> _ASSIGNMENT_: Which lines of the data contain the string "acid"? Copy every one of them.

Recorded data:
::::::

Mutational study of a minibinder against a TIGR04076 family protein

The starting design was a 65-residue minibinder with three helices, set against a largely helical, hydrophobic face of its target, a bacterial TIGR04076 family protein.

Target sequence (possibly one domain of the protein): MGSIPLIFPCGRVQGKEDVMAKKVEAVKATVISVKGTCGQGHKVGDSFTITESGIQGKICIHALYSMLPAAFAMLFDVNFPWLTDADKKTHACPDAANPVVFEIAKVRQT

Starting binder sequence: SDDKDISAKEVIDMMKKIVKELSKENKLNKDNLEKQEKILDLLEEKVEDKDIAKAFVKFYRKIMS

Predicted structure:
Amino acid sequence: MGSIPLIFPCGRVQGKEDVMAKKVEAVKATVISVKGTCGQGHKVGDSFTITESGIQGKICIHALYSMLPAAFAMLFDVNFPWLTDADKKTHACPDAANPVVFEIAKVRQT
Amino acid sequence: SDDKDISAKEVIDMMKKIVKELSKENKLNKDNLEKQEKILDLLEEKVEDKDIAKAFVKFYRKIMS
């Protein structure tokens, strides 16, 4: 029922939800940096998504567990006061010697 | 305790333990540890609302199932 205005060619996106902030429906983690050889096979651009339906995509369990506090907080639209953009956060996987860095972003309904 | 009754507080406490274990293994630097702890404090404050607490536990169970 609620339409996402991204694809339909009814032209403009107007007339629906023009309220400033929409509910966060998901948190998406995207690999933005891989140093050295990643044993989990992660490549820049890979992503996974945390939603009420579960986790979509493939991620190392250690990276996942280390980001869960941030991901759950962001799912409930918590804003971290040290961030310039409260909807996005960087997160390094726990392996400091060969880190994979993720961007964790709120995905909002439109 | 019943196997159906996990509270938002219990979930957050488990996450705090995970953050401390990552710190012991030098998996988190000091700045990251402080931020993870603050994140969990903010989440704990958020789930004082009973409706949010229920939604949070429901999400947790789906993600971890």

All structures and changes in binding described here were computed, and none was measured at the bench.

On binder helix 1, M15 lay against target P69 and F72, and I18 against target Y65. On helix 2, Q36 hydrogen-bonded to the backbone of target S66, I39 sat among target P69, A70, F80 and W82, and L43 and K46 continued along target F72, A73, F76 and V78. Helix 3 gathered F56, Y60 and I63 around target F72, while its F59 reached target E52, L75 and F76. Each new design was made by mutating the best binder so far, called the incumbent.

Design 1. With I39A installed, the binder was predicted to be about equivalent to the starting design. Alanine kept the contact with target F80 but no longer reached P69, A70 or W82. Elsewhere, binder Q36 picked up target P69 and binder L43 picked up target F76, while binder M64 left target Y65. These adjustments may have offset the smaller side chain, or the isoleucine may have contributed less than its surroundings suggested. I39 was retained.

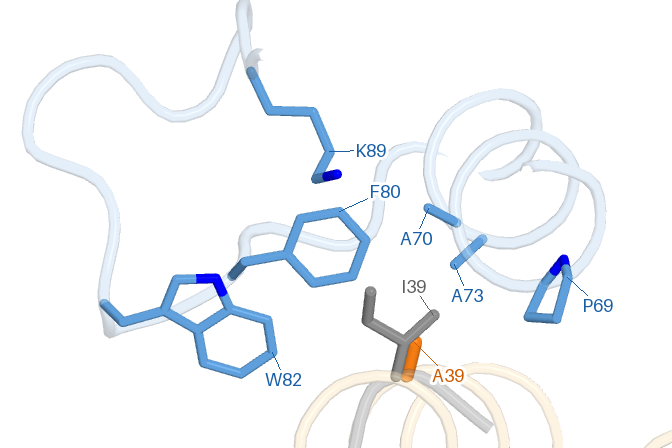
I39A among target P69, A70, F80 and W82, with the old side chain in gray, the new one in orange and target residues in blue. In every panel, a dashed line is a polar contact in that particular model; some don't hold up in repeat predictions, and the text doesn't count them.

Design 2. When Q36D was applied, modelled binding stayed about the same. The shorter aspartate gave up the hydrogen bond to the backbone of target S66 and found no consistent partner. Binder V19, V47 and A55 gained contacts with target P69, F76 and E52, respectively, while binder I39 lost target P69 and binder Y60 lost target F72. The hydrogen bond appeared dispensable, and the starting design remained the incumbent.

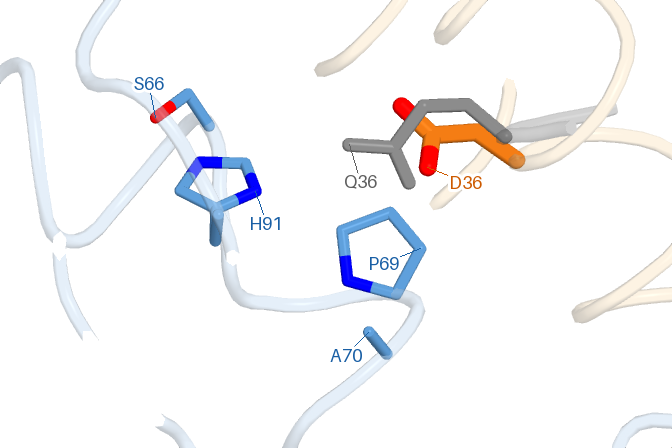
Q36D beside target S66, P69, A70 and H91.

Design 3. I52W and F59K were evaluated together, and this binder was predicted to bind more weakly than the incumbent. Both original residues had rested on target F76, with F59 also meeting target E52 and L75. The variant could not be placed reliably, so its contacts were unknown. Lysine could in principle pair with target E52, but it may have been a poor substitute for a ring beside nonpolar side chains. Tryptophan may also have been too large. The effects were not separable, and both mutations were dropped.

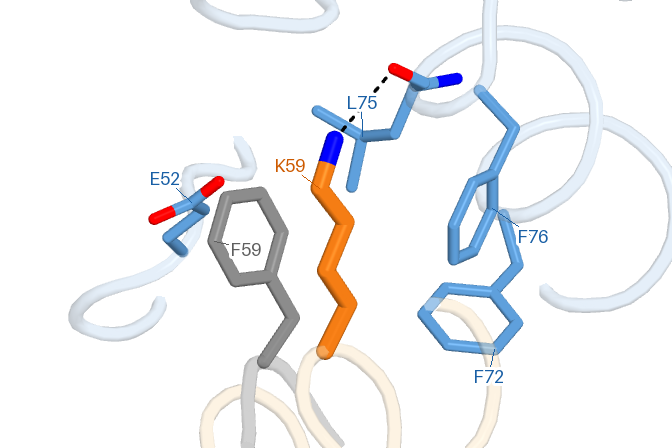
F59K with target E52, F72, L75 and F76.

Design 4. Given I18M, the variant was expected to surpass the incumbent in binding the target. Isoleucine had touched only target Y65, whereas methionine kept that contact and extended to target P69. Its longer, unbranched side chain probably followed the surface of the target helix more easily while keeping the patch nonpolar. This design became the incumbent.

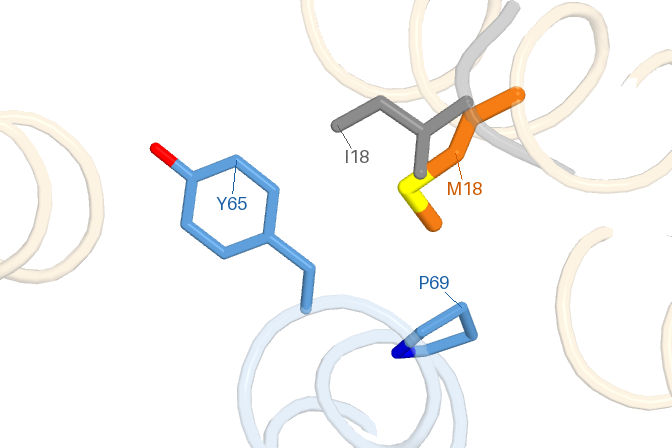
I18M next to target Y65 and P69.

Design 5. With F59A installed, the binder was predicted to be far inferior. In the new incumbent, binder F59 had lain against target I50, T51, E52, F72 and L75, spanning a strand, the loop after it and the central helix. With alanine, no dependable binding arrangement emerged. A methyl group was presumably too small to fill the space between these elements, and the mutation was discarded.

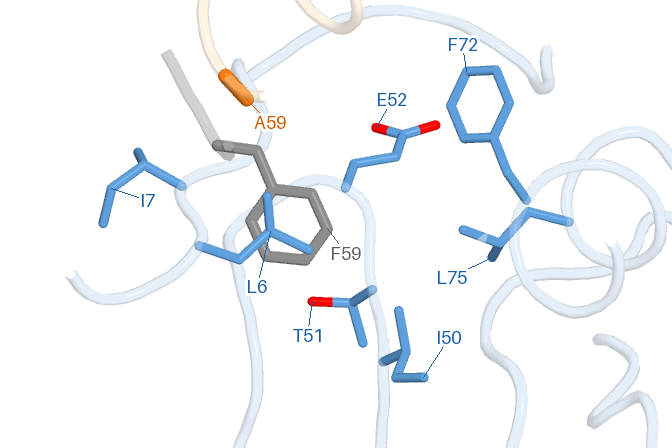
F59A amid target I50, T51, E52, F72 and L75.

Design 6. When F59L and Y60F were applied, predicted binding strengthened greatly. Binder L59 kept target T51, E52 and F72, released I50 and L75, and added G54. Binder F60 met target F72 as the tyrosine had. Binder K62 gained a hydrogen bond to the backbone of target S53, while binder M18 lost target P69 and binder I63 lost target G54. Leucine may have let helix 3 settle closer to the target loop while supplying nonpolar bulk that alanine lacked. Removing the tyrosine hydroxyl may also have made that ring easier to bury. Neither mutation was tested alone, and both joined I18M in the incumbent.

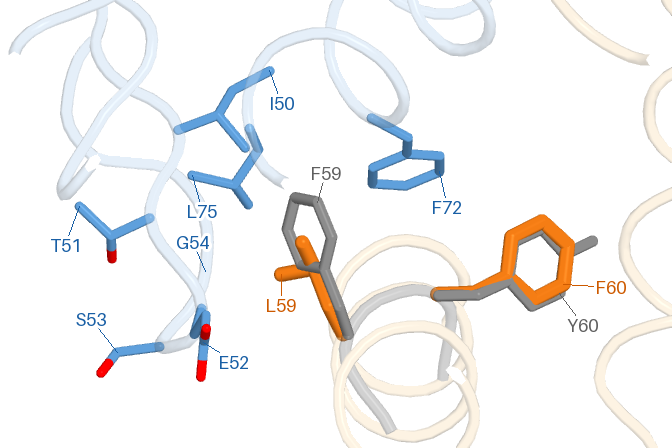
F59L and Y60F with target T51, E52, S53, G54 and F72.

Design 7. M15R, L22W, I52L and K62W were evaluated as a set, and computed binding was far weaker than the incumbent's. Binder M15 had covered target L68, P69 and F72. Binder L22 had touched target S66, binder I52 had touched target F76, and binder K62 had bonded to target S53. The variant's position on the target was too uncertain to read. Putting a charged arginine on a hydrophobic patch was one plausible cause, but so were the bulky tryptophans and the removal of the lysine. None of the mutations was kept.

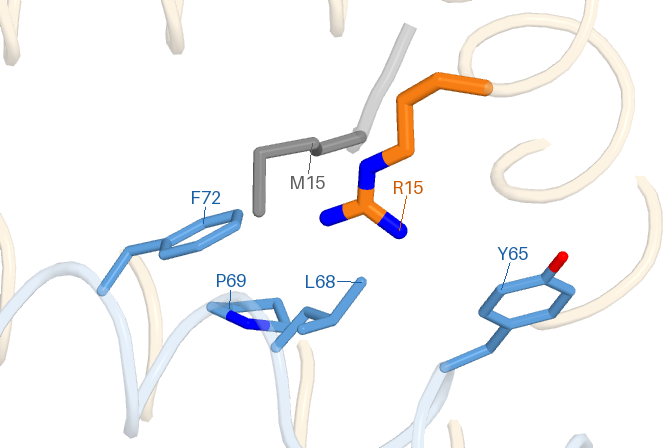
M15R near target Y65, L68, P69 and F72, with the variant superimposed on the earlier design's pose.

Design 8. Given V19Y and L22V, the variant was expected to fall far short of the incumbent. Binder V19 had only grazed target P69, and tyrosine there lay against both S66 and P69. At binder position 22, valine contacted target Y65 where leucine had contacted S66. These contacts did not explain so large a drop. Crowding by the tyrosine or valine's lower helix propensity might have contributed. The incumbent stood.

::::::

> _ANSWER SECTION_:
Amino acid sequence: MGSIPLIFPCGRVQGKEDVMAKKVEAVKATVISVKGTCGQGHKVGDSFTITESGIQGKICIHALYSMLPAAFAMLFDVNFPWLTDADKKTHACPDAANPVVFEIAKVRQT
Amino acid sequence: SDDKDISAKEVIDMMKKIVKELSKENKLNKDNLEKQEKILDLLEEKVEDKDIAKAFVKFYRKIMS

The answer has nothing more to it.